So instead of launching a new microVM per execution, I boot Firecracker once with Python and numpy already loaded, then snapshot the full VM state. Every execution after that creates a new KVM VM backed by a `MAP_PRIVATE` mapping of the snapshot memory, so Linux gives me copy-on-write pages automatically.
That means each sandbox starts from an already-running Python process inside a real VM, runs the code, and exits.
These are real KVM VMs, not containers: separate guest kernel, separate guest memory, separate page tables. When a VM writes to memory, it gets a private copy of that page.
The hard part was not CoW itself. The hard part was resuming the snapshotted VM correctly.
Rust, Apache 2.0.
Oh right, because that's not in the training set.
If you're building agents on Windows and want to give it a spin, reach out for early access.
fill this out - https://docs.google.com/forms/d/e/1FAIpQLSfoK-77-VpfsMubw8F4...
Put under use case HN thread and i'll ping you back
The tricky part we keep running into with agent sandboxes is that code execution is just one piece, bcs agents also need file system access, memory, git, a pty, and a bunch of other tools all wired up and isolated together. That's where things get hairy fast.
That said, I have seen several use cases where people want a VM for something minimal, like a python interpreter, and this is absolutely the sort of approach they should be using. Lot of promise here, excited to see how far you can push it!
Fast startup is nice. If the workload is "run plain Python on a trusted codebase" you win, but once it gets hairier the maintenance overhead sends you straight back to yak shaving.

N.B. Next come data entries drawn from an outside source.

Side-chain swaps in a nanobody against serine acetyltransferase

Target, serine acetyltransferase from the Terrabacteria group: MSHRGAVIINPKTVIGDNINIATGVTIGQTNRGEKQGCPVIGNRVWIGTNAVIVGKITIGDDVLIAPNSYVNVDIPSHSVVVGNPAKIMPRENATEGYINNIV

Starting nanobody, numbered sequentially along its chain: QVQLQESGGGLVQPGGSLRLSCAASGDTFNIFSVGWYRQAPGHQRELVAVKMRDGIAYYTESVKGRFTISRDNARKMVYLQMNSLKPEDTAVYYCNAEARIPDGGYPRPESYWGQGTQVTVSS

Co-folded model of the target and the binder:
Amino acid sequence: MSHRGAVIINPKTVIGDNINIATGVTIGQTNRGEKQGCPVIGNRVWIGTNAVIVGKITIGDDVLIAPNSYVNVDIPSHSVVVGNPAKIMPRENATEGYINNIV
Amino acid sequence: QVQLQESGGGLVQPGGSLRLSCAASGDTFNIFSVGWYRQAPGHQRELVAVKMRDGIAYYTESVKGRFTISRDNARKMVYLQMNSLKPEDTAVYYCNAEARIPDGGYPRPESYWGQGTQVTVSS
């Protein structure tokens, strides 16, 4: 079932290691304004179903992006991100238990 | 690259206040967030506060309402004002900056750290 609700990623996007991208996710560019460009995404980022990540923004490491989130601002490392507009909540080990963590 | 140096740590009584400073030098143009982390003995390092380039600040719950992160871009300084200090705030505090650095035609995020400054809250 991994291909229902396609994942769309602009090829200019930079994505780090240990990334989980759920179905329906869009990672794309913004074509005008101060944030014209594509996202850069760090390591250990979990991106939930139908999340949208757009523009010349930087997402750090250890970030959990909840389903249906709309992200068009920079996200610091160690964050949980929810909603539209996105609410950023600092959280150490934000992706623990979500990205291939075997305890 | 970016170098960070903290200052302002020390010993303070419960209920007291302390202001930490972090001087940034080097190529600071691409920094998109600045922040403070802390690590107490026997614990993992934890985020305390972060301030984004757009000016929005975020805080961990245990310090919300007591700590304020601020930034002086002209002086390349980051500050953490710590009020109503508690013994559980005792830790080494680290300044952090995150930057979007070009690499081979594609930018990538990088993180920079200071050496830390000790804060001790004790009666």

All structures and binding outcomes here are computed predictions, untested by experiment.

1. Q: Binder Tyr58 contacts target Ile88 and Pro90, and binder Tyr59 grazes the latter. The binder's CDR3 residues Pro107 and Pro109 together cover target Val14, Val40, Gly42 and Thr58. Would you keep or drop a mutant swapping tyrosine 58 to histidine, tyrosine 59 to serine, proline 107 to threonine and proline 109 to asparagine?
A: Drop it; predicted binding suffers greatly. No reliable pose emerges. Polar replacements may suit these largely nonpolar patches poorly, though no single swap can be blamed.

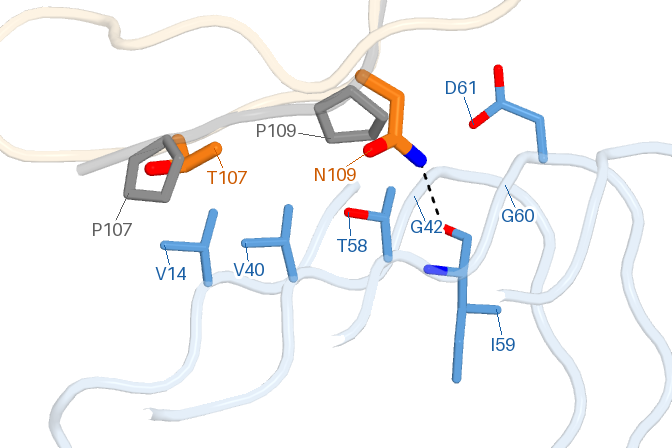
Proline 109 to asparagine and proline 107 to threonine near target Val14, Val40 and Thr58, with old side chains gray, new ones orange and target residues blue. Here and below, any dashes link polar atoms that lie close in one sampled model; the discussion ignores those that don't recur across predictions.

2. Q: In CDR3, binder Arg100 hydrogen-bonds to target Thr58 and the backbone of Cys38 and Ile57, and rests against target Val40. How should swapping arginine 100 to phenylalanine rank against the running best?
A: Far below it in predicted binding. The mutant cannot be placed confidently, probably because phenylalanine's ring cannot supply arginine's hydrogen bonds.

We believe the fix here is to mount the base image as a read-only block device, then mount a read-write block device overlay. We have not rolled it out yet because there are some edge cases we are working through, and we convinced ourselves we could rework images after the fact onto a base image.
Right now our big win from copy-on-write is cloning VMs. You can `ssh exe.dev cp curvm newvm` in about a second to split your computer into a new one. It enables a lot of great workflows.

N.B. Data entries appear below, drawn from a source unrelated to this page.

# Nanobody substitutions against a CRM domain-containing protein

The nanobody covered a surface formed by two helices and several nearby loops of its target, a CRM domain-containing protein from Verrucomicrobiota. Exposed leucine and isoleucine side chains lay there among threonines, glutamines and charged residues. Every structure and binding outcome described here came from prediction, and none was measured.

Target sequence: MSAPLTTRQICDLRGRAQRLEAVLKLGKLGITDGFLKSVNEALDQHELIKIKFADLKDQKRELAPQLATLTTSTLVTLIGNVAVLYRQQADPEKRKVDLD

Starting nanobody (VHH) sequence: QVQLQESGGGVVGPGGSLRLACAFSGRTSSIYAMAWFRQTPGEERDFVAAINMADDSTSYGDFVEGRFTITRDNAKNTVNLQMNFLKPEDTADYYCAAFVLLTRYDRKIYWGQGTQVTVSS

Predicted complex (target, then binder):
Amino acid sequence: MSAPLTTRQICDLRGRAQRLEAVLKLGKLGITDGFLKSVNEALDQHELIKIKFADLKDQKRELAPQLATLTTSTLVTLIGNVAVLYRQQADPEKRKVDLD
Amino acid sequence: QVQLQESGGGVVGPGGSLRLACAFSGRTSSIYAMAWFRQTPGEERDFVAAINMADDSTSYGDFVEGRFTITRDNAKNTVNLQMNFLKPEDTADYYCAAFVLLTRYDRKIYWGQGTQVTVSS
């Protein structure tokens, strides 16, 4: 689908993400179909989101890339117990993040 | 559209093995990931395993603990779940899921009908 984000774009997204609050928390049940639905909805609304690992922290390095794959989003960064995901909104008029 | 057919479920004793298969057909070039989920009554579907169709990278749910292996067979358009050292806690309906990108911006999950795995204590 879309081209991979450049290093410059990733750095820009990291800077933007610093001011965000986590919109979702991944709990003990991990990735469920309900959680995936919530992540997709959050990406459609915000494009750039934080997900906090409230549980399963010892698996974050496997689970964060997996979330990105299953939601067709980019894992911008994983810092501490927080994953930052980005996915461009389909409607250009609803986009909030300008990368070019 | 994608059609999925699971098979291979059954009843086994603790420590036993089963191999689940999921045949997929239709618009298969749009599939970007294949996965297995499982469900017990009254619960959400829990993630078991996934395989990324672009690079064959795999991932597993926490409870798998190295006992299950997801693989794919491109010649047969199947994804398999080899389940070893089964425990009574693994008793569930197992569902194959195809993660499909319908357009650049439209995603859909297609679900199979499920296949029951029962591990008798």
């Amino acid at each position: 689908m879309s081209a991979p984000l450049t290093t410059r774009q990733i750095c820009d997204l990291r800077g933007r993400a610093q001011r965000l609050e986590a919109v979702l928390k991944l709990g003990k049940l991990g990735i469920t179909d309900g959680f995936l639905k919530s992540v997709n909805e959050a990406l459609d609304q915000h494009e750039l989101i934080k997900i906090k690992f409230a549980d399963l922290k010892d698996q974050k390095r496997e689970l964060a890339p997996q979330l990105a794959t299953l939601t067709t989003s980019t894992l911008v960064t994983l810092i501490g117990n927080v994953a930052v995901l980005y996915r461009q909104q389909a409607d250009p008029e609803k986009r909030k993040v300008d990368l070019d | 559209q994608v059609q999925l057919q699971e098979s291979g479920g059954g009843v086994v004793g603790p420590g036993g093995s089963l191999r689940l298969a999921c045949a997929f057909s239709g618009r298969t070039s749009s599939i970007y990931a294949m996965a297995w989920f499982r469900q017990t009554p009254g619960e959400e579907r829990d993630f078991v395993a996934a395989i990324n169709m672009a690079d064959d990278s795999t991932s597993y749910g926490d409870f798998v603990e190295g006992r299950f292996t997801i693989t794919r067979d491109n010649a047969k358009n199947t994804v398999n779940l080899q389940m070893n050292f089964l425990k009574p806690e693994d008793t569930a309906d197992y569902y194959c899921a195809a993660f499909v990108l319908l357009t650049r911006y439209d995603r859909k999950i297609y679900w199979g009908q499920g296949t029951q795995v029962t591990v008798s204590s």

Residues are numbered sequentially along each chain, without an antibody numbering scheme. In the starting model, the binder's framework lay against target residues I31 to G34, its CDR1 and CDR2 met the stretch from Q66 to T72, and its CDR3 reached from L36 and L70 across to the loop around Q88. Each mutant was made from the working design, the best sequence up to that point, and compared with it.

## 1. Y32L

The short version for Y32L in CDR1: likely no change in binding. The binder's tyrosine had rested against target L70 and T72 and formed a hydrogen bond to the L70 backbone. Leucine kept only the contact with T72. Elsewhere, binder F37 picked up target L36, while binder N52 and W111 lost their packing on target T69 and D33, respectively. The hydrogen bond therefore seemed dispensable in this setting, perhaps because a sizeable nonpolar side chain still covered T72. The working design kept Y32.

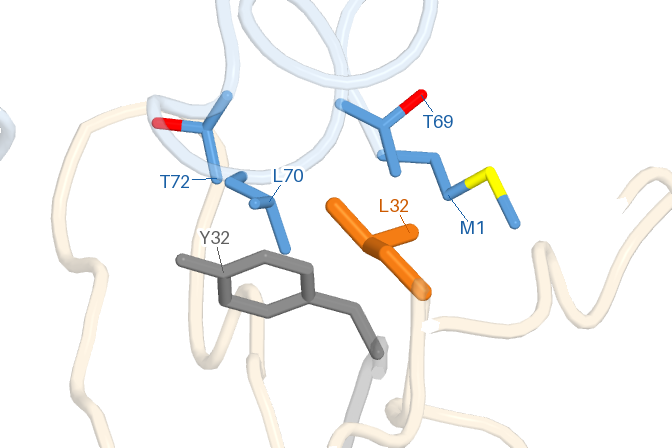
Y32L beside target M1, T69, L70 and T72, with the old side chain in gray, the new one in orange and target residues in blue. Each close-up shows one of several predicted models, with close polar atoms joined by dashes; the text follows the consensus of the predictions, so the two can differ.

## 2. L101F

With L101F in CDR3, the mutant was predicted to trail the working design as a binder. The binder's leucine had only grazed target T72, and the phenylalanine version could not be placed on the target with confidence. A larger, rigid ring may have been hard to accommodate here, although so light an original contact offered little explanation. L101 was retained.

i am not following, why isn't it practical?
https://codesandbox.io/blog/how-we-clone-a-running-vm-in-2-s...
Are there parallels?
The first version we launched used the exact same approach (MAP_PRIVATE). Later on, we bypassed the file system by using shared memory and using userfaultfd because ultimately the NVMe became the bottleneck (https://codesandbox.io/blog/cloning-microvms-using-userfault... and https://codesandbox.io/blog/how-we-scale-our-microvm-infrast...).
More than the sub ms startup time the 258kb of ram per VM is huge.
On Firecracker version: tested with v1.12, but the vmstate parser auto-detects offsets rather than hardcoding them, so it should work across versions.
https://codesandbox.io/blog/how-we-clone-a-running-vm-in-2-s...
I think the the main things to watch are fault storms at resume (all vCPUs hitting missing pages at once) and handler throughput if you're serving pages over the network instead of local mmap. I think its less likely to happen when you fork a brand new VM vs say a VM that has been doing things for 5 mins.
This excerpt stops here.